WHAT TO DO:
Copy each line of the data below with the word "bonds".

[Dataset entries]
□ □ □

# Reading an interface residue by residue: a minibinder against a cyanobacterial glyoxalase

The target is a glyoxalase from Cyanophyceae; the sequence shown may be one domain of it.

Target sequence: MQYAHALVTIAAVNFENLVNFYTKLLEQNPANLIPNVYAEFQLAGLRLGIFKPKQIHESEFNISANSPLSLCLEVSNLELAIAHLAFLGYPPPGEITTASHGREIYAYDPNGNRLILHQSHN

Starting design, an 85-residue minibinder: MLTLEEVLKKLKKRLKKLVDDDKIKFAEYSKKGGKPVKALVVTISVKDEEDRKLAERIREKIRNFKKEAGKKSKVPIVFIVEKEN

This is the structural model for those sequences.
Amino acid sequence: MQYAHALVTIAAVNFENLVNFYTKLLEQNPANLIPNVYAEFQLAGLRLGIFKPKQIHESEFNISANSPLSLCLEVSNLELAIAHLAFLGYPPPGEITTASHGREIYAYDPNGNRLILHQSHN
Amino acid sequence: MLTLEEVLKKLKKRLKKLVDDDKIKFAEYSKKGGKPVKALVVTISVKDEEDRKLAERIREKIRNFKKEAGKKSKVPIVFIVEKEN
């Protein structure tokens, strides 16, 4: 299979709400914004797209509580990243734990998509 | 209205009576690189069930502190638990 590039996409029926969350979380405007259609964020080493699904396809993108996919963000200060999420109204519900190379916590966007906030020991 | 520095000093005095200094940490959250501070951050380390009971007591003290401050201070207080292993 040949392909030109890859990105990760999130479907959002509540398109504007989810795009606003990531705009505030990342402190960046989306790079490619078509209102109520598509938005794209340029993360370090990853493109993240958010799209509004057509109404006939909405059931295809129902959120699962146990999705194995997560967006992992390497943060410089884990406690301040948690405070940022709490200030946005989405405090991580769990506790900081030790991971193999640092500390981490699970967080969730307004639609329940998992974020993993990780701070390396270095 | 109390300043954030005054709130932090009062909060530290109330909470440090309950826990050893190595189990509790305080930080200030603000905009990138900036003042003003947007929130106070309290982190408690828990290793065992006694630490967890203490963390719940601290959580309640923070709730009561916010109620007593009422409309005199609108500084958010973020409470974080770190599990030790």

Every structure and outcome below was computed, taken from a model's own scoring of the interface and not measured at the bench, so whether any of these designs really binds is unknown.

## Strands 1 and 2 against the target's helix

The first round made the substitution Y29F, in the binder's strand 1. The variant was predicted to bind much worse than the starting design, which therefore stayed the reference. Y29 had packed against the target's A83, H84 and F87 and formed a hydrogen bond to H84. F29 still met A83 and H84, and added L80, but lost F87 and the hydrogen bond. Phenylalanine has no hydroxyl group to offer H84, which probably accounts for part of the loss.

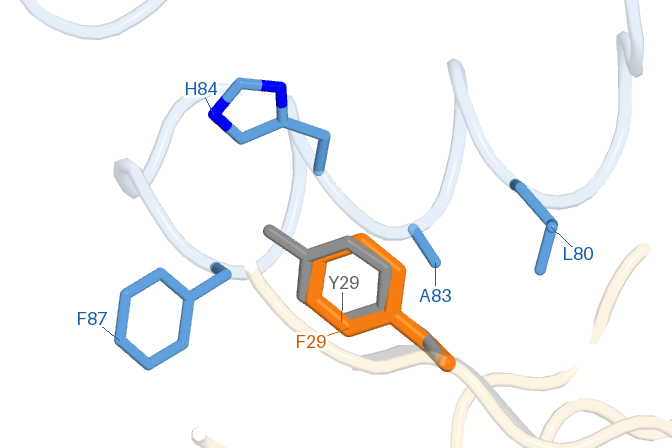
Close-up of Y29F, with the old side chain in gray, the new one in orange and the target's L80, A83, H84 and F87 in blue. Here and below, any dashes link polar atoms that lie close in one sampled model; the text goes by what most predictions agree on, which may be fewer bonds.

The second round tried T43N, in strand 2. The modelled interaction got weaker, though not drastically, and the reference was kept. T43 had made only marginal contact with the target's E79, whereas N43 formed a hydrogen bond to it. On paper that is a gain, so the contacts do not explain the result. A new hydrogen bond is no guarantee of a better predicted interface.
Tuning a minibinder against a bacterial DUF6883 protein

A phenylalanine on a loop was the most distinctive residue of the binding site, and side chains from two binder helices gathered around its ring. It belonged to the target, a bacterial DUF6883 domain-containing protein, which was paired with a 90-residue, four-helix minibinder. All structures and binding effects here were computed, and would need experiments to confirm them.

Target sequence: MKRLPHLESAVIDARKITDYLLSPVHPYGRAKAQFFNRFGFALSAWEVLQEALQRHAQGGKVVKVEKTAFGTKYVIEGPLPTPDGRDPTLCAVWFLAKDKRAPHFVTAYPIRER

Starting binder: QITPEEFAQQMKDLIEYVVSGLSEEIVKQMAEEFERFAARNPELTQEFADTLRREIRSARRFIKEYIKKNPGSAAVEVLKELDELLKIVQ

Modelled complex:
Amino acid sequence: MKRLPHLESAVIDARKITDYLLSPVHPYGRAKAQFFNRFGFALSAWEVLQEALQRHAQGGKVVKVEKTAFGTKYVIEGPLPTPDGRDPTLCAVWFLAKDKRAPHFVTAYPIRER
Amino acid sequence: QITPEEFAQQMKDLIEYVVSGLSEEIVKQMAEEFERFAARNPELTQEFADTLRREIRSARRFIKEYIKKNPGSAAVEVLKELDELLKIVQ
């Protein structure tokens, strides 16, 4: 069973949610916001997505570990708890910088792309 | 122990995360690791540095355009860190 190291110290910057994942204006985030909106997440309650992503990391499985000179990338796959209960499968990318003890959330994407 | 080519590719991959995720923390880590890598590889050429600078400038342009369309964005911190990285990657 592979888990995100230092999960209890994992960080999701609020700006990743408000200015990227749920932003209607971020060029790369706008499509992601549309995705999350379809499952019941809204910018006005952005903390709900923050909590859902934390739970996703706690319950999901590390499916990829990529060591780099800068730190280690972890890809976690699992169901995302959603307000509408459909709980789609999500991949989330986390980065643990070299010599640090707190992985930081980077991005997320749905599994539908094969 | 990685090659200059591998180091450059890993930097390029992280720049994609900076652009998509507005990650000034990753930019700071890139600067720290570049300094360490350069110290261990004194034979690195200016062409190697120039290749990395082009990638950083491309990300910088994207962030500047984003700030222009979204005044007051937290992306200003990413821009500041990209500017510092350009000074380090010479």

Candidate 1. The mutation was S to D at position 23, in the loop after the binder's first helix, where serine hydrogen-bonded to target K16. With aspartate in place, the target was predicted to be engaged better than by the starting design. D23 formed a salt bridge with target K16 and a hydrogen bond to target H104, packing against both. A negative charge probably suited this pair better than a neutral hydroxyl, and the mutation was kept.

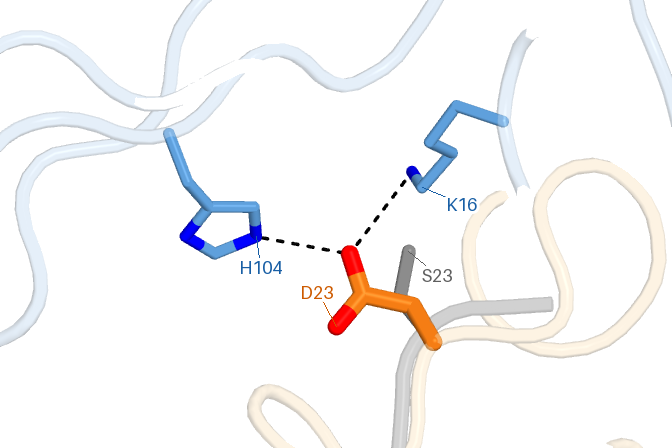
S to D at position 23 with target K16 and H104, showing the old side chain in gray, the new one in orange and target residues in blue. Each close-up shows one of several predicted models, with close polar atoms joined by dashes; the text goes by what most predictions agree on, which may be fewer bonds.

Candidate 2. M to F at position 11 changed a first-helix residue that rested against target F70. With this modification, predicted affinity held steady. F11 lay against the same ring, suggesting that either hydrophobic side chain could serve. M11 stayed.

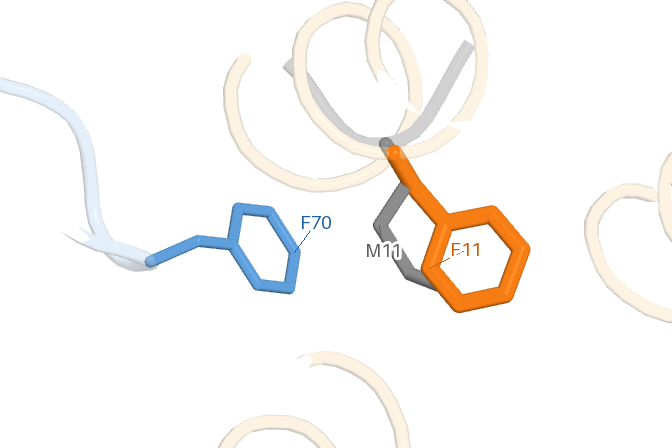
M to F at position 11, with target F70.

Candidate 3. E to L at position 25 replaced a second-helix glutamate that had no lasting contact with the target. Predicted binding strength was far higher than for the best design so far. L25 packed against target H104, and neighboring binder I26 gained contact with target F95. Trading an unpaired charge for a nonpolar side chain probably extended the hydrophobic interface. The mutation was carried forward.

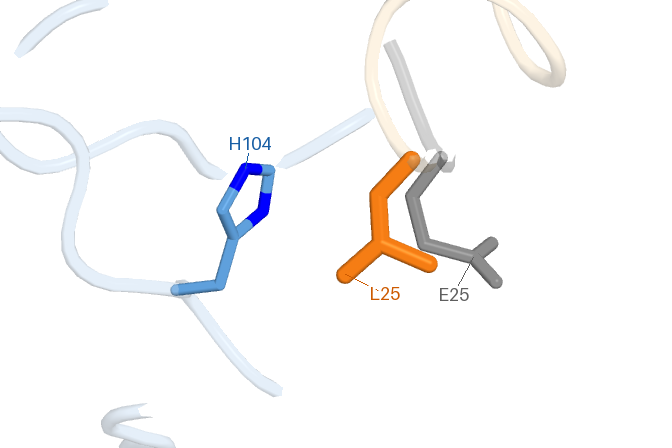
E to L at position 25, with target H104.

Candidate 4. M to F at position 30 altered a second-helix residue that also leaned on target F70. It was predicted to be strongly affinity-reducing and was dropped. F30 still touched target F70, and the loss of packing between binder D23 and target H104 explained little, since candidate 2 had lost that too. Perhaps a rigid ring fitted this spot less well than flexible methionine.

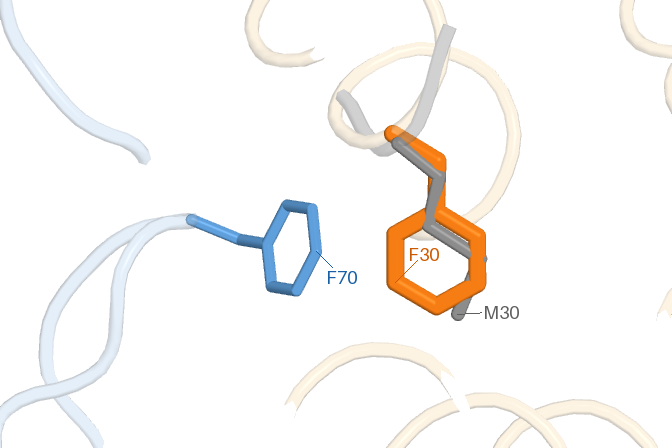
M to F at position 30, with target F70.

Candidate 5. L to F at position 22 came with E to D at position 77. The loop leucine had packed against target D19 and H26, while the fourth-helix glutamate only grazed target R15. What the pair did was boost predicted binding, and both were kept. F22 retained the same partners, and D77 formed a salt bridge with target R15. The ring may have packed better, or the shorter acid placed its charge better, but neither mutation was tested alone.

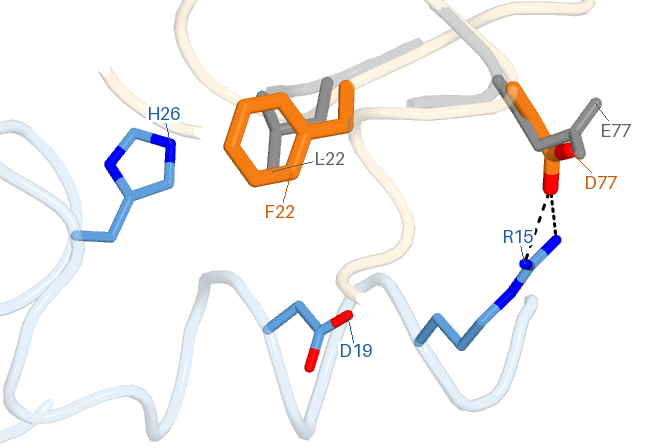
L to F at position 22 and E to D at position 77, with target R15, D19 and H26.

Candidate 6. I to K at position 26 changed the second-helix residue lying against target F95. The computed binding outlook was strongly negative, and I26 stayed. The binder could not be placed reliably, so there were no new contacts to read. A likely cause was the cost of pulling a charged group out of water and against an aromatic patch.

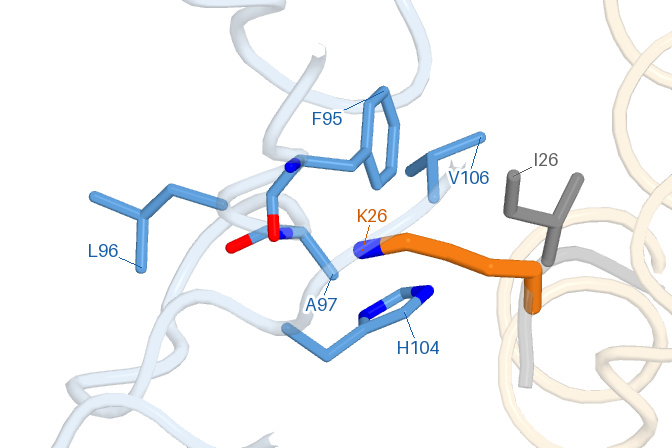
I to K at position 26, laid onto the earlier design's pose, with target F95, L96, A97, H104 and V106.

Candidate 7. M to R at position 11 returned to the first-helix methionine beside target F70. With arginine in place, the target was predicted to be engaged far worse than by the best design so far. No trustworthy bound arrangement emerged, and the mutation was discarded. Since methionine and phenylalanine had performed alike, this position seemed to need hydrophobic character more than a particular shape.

□ □ □

SOLUTION BELOW:
Close-up of Y29F, with the old side chain in gray, the new one in orange and the target's L80, A83, H84 and F87 in blue. Here and below, any dashes link polar atoms that lie close in one sampled model; the text goes by what most predictions agree on, which may be fewer bonds.
S to D at position 23 with target K16 and H104, showing the old side chain in gray, the new one in orange and target residues in blue. Each close-up shows one of several predicted models, with close polar atoms joined by dashes; the text goes by what most predictions agree on, which may be fewer bonds.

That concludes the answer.